Provided records =>
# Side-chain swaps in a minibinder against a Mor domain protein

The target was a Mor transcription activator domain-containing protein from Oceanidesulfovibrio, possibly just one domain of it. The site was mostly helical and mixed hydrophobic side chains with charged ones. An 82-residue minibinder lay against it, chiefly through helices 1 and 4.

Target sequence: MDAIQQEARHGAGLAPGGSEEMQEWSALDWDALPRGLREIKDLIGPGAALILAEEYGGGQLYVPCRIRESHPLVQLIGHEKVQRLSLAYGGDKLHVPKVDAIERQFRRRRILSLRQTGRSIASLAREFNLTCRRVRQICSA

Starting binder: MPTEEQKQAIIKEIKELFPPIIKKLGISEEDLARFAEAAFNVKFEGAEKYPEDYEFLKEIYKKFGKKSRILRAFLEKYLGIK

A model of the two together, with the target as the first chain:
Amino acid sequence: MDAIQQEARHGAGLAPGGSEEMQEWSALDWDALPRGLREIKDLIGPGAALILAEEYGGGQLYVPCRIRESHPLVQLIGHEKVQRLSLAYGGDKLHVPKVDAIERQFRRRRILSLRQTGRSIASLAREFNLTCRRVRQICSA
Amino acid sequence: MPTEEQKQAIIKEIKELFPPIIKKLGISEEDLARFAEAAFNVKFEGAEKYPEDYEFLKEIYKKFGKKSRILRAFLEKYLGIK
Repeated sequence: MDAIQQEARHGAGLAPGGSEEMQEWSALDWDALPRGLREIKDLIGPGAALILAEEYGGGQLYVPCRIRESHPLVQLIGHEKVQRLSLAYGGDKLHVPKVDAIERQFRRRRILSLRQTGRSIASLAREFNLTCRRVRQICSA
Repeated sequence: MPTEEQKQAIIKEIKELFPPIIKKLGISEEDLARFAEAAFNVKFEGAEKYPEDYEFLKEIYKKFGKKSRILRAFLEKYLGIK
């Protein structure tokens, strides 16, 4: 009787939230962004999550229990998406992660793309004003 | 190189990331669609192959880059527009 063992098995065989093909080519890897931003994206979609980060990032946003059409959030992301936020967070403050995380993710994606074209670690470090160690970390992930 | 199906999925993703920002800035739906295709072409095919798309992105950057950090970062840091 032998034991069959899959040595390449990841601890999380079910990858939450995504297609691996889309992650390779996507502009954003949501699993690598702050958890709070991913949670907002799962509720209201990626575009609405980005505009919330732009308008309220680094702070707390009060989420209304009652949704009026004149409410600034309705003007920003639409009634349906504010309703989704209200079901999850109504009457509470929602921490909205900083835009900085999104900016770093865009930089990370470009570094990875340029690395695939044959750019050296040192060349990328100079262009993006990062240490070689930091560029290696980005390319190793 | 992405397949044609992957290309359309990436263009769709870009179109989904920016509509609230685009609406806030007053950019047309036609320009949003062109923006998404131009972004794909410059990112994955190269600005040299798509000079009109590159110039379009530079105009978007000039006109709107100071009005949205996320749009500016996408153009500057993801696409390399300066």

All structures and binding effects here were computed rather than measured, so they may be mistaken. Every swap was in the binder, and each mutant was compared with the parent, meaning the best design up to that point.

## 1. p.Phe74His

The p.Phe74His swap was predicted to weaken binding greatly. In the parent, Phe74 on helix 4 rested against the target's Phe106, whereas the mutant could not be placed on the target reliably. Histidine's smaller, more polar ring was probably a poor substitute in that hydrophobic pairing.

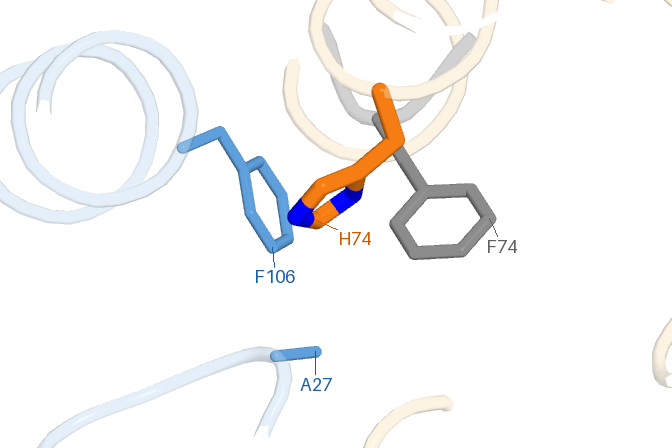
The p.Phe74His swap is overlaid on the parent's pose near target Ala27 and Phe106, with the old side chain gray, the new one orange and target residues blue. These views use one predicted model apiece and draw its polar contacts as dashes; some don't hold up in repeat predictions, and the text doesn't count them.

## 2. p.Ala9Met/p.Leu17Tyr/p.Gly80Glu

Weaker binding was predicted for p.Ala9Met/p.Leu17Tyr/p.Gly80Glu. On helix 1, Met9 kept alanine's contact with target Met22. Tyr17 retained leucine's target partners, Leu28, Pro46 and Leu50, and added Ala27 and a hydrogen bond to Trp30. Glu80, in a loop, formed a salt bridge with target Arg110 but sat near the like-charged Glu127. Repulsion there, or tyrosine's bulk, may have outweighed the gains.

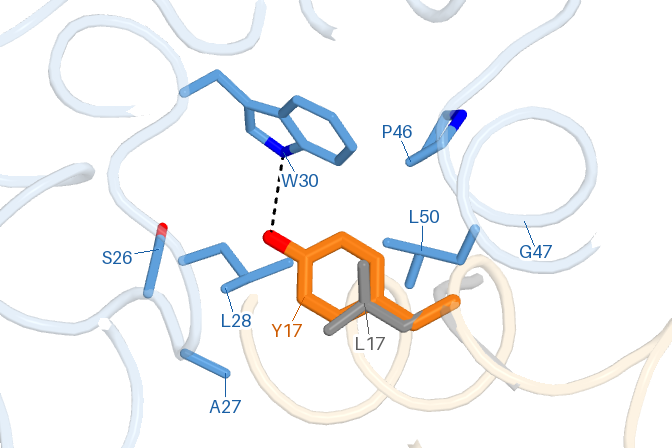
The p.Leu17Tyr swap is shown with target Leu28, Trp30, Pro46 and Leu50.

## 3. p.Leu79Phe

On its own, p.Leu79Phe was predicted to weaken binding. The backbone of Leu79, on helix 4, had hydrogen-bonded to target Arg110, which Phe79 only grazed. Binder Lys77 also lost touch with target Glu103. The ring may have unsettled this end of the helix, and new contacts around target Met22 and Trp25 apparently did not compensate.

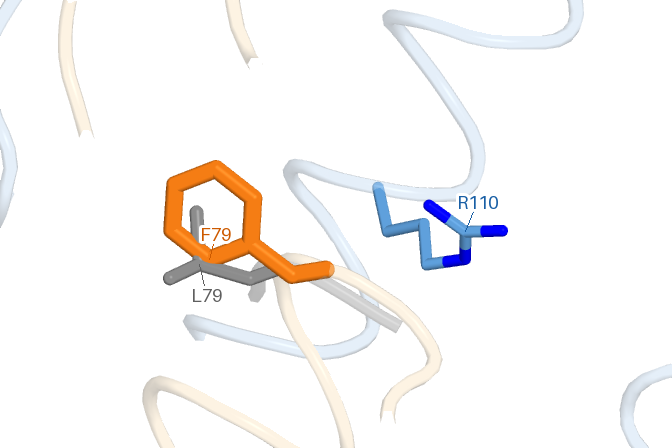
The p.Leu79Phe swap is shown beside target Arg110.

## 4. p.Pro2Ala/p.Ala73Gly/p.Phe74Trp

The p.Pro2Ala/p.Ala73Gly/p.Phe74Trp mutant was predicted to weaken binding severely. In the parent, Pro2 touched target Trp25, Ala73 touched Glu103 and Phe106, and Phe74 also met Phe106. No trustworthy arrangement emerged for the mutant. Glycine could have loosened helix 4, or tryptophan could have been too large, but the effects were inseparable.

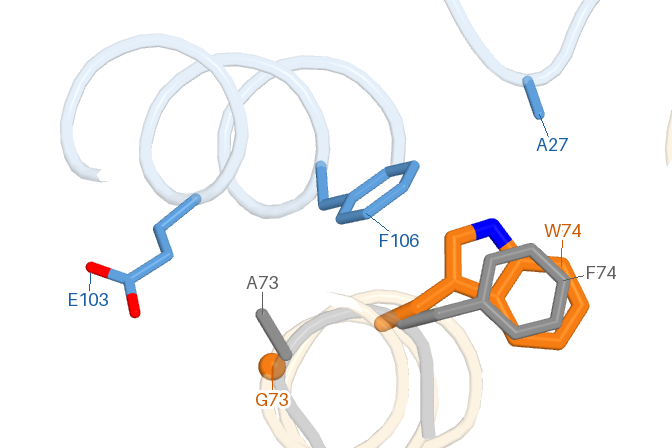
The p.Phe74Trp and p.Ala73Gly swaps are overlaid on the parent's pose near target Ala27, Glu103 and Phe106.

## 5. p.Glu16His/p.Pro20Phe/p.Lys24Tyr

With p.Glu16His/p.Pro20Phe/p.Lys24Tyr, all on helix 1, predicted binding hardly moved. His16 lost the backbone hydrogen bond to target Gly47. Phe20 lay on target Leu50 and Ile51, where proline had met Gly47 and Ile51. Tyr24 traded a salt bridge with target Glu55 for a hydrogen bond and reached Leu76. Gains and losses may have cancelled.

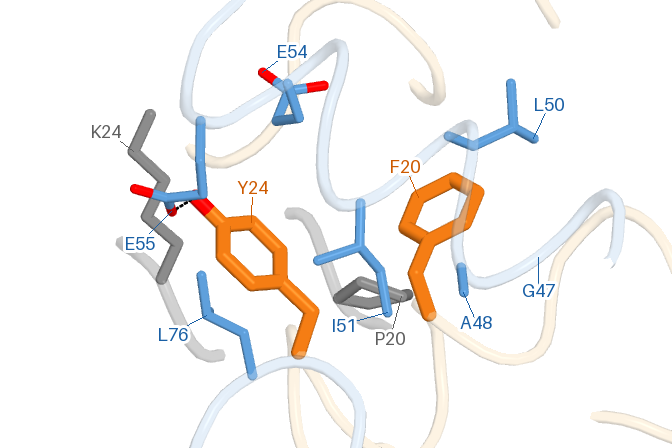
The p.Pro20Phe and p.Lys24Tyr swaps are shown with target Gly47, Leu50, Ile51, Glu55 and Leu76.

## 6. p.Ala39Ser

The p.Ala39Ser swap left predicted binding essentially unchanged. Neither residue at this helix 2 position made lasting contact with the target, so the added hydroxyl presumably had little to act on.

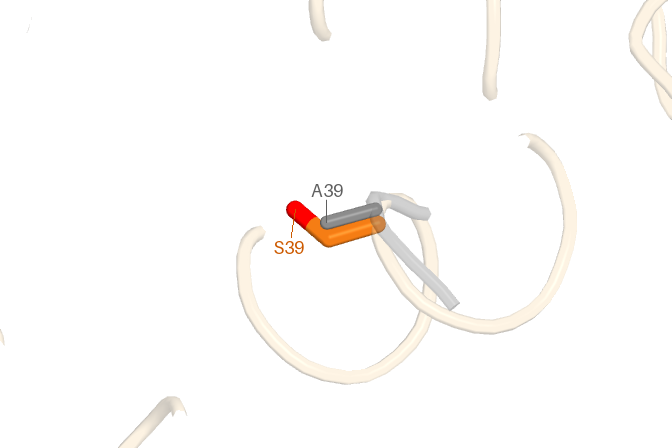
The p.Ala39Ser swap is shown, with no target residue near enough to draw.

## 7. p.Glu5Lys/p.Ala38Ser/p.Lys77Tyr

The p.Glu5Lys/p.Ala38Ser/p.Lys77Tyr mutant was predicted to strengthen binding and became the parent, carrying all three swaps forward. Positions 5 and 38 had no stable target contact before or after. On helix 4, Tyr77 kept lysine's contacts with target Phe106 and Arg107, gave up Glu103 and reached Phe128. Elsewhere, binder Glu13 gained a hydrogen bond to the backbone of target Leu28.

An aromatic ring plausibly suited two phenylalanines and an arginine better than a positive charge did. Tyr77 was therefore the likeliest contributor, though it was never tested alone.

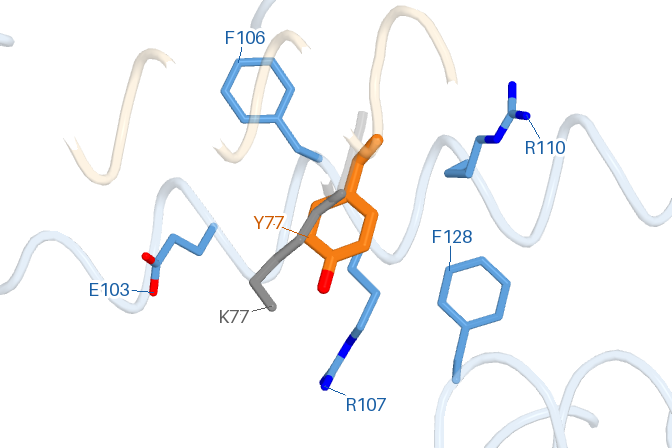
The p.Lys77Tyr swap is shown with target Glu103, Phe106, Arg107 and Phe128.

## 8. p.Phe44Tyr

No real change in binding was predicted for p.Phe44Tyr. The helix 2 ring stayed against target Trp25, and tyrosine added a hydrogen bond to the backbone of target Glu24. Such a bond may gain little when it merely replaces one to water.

Your assignment => In the listing above, find the line containing "The p.Ala39Ser swap is" and the line containing "The p.Glu5Lys/p.Ala38Ser/p.Lys77Tyr mutant", then retype both and every line between them exactly, with nothing else.

Task output =>
The p.Ala39Ser swap is shown, with no target residue near enough to draw.

## 7. p.Glu5Lys/p.Ala38Ser/p.Lys77Tyr

The p.Glu5Lys/p.Ala38Ser/p.Lys77Tyr mutant was predicted to strengthen binding and became the parent, carrying all three swaps forward. Positions 5 and 38 had no stable target contact before or after. On helix 4, Tyr77 kept lysine's contacts with target Phe106 and Arg107, gave up Glu103 and reached Phe128. Elsewhere, binder Glu13 gained a hydrogen bond to the backbone of target Leu28.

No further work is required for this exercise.